Но клянусь, весь этот гвалт сразу смолк, едва мы разомкнули ряды и показали, кого привезли! На несколько секунд воцарилось молчание, а потом раздался яростный и тоскливый вой! Я видел, что некоторые, как безумные, прыгают по стене. Должно быть, он был необыкновенный человек, наш пленник, если вся шайка так любила его. Я прихватил из таверны веревку, и теперь мы перекинули ее через нижний сук дерева.
– Позвольте мне, мсье, расстегнуть на вас воротник, – сказал Папилет с насмешливой почтительностью.
– Только при условии, если руки у вас безукоризненно чистые, – ответил наш пленник, и все мои гусары рассмеялись.
Со стены снова раздался вой, который сменился гробовым молчанием, когда петлю надели на шею маршала Одеколона. Потом пронзительно заиграла труба, ворота аббатства распахнулись, и оттуда выбежали трое, размахивая белыми тряпками. Ах, сердце мое так и подскочило от радости, когда я их увидел! И все же я не сделал ни одного шага им навстречу, так как хотел, чтобы они были единственной заинтересованной стороной. Я только велел своему трубачу махнуть в ответ платком, после чего три парламентера бегом подбежали к нам. Маршал, все еще связанный и с веревкой на шее, сидел в седле и слегка улыбался со скучающим видом, словно прятал свою скуку под этой улыбкой. Попади я сам в такое же положение, я не мог бы держаться лучше, а это, конечно, высшая похвала в моих устах.

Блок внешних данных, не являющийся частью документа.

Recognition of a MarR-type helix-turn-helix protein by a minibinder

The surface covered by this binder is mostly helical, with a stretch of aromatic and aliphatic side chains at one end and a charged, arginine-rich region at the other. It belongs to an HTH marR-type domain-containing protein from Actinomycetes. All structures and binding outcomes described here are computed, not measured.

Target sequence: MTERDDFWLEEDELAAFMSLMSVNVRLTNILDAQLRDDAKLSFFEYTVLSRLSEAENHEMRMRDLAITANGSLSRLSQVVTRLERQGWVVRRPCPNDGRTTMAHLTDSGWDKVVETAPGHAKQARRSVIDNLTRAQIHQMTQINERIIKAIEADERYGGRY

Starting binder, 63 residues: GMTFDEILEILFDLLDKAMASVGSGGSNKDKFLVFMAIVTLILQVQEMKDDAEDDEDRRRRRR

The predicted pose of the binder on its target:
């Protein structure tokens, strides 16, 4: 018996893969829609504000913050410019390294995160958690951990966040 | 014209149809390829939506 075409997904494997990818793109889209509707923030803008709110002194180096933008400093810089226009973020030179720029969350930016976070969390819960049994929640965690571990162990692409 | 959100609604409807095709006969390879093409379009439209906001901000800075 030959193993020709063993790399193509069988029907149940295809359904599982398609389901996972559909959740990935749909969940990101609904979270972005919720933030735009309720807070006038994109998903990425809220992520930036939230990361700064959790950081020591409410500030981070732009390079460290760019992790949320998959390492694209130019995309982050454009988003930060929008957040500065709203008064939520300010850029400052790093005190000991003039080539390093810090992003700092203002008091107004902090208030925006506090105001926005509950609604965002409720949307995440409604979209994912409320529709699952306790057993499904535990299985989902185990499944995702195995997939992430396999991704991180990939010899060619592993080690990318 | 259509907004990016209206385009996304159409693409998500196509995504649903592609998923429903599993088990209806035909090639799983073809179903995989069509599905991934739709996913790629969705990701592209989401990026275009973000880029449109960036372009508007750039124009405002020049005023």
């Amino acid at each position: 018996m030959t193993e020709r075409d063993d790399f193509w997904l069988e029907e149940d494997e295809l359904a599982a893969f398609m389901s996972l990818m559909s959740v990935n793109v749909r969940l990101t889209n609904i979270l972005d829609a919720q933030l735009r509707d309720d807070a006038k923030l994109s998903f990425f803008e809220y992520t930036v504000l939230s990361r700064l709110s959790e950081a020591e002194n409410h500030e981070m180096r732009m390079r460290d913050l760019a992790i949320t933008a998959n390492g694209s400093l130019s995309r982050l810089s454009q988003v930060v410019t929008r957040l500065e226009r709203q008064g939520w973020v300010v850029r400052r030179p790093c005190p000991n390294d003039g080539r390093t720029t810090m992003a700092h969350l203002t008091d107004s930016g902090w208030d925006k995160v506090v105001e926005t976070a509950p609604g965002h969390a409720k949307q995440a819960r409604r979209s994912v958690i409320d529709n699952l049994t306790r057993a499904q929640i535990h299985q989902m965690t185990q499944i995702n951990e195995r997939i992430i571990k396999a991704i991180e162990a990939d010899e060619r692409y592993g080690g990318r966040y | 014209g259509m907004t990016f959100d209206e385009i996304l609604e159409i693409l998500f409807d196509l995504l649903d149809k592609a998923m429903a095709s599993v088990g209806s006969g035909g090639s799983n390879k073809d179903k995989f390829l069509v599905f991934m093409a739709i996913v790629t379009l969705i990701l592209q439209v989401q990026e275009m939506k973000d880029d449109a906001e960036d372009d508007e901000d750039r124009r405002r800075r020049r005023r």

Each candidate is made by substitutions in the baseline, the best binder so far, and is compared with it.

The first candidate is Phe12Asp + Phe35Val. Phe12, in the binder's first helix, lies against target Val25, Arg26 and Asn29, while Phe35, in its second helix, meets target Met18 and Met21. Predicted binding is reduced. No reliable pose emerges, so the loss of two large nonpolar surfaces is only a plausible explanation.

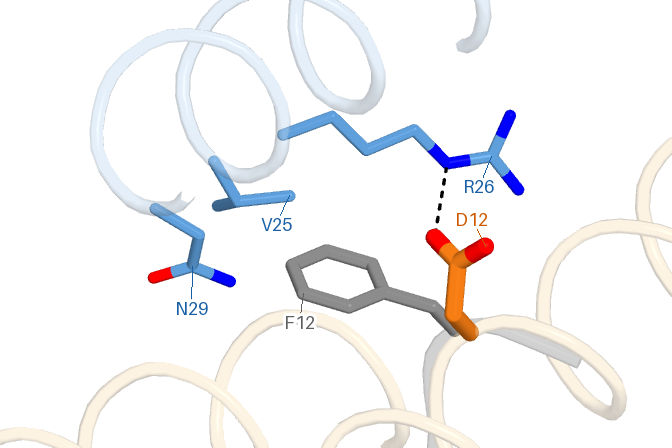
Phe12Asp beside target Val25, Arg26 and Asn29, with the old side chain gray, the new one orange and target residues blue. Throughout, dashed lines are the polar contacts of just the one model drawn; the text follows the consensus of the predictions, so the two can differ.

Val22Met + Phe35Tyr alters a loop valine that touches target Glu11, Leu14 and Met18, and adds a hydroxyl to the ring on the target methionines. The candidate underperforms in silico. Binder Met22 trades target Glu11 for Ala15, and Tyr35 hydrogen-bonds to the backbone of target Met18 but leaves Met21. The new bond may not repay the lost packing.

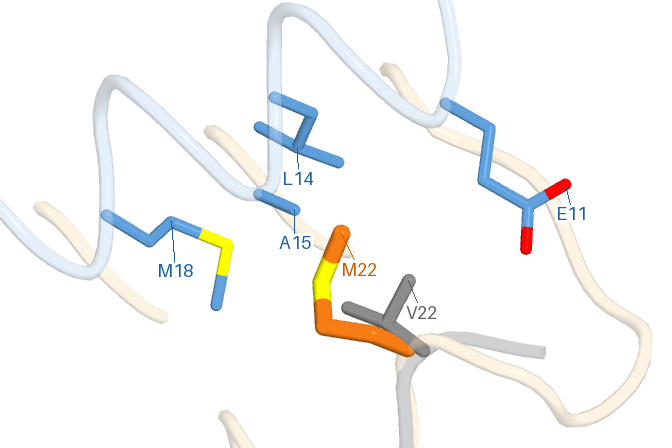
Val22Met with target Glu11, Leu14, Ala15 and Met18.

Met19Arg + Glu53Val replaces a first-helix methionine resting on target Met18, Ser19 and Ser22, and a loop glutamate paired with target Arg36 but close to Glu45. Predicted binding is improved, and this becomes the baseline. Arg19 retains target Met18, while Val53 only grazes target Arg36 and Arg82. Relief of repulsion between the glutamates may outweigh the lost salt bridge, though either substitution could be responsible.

Удивительную троицу составляли эти парламентеры. Один был португальский cacador в черном мундире; второй – французский егерь в светло-зеленом; третий – здоровенный английский артиллерист в синем с золотом. Все трое отдали честь, после чего француз заговорил.
– В наших руках тридцать семь английских драгун, – заявил он. – Мы торжественно клянемся, что все они повиснут на стене аббатства через пять минут после смерти нашего маршала.
– Тридцать семь! – воскликнул я, – Но ведь их пятьдесят один человек! – Четырнадцать было зарублено, прежде чем их успели взять под стражу. – А офицер?
– Он согласился отдать свою шпагу лишь вместе с жизнью. Это не наша вина. Мы спасли бы его, если б могли.
Бедняга Барт! Я встречался с ним дважды, и все же он крепко мне полюбился. Я всегда хорошо относился к англичанам из уважения к этому единственному моему английскому другу. Никогда в жизни я не видел более храброго человека и скверного фехтовальщика.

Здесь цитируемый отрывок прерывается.